Ein großartiges Zeitzeugnis für die Jahre 1890 bis 1910 ist das preisgekrönte Freilichtmuseum Midway Village in Rockford. Kaum ein anderer Ort bietet bessere Einblicke in die Erschließung von Amerikas Mittlerem Westen. In den 27 Gebäuden aus dem späten 19. und frühen 20. Jahrhundert – darunter eine alte Schule, ein Prärie-Hospital, die Werkstatt eines Schmiedes, ein Feuerwehrhaus, eine Druckerei, ein Lebensmittelladen und eine Polizeistation – wähnt sich der Besucher in vergangenen Zeiten. Den Eindruck verstärken Mitarbeiter und Mitglieder des Museumsvereins in Kleidung von anno dazumal, die zur harten Aufbauarbeit in der nördlichen Wirtschaftsregion von Illinois informieren.

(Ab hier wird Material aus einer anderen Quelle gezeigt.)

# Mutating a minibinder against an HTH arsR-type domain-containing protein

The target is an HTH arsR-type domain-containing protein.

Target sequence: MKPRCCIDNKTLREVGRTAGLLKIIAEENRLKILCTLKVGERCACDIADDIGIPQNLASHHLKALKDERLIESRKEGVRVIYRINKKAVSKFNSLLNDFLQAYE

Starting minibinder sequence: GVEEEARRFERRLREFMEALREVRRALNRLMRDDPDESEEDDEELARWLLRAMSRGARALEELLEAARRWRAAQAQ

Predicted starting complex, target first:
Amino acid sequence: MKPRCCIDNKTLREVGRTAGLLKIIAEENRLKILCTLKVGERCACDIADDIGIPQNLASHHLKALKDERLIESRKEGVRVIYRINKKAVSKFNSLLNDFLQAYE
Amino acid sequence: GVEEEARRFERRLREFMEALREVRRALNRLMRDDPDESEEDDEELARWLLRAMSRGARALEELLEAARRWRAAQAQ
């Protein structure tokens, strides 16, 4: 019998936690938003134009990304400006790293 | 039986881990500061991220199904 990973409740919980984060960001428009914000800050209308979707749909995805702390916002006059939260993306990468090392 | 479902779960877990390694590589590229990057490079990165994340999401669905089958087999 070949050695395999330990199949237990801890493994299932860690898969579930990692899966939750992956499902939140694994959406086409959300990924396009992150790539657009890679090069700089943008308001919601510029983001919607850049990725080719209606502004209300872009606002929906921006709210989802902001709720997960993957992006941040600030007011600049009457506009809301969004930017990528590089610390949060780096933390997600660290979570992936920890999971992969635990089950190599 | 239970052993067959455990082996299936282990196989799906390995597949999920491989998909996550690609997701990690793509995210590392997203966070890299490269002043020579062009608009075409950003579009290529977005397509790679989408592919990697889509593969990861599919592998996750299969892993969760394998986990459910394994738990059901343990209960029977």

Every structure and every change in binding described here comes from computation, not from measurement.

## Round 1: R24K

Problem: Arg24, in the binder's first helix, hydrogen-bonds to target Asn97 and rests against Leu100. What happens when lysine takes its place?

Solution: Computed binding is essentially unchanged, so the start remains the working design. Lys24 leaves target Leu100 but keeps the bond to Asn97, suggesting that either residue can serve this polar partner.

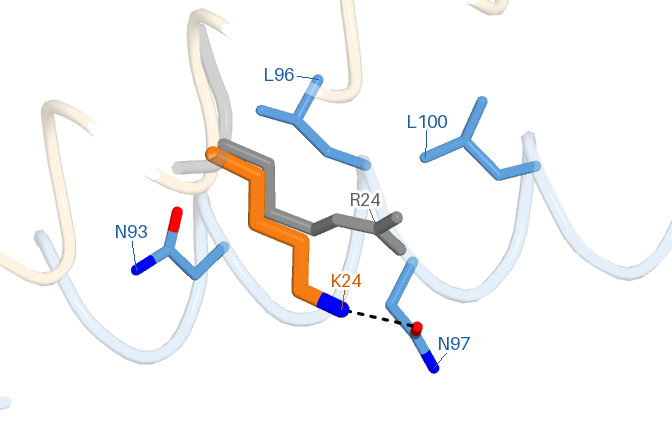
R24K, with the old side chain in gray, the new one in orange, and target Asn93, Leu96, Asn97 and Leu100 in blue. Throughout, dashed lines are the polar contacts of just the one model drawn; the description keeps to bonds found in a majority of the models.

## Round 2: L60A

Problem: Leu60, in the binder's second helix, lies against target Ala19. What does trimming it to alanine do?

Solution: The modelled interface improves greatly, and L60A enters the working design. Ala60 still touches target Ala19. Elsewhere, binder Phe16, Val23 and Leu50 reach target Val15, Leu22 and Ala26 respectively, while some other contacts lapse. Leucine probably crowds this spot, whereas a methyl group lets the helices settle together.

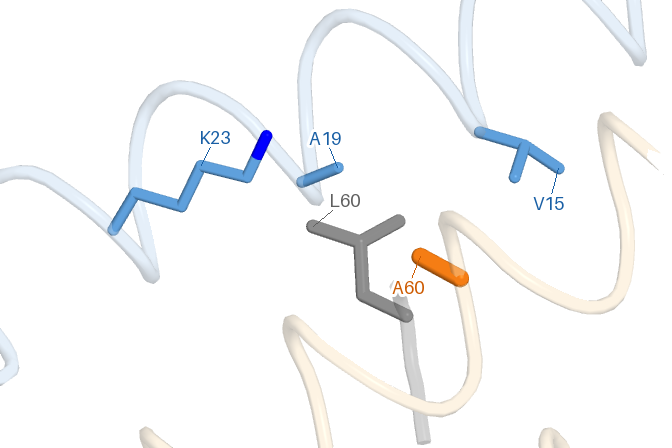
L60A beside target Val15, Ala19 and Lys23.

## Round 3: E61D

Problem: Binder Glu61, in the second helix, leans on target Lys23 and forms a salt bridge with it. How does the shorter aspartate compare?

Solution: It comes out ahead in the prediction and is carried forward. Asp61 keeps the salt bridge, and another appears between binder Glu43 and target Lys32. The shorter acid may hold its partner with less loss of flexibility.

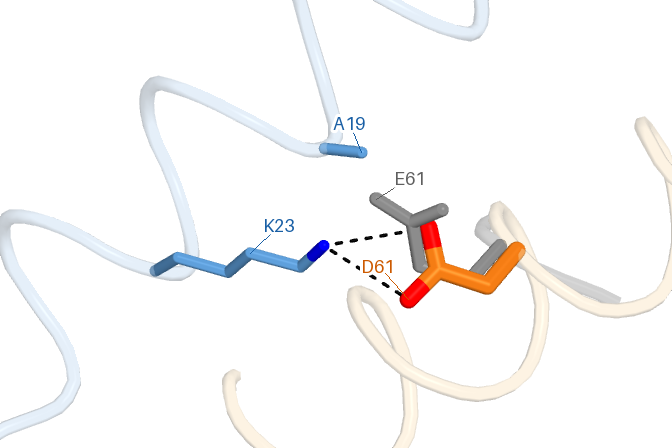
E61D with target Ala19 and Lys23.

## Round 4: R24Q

Millhouse, Midway Village Museum, Rockford, Illinois, USA. Foto: Rockford Area CVB
Die alte Mühle im Midway Village Museum in Rockford. Foto: Rockford Area CVB

80.000 Exponate aus verschiedenen Orten des Landkreises Winnebago wurden in Midway Village Museum zusammengetragen. 30 separate Ausstellungen zeigen die Entwicklung ansässiger Branchen von der Holzwirtschaft zur Metallindustrie auf.

The Girls of Summer

Die Ausstellung „The Girls of Summer: The Rockford Peaches of the All-American Girls Professional Baseball League“ erzählt die Geschichte der Rockford Peaches und deren Siegeszug durch die All-American Girls Baseball League.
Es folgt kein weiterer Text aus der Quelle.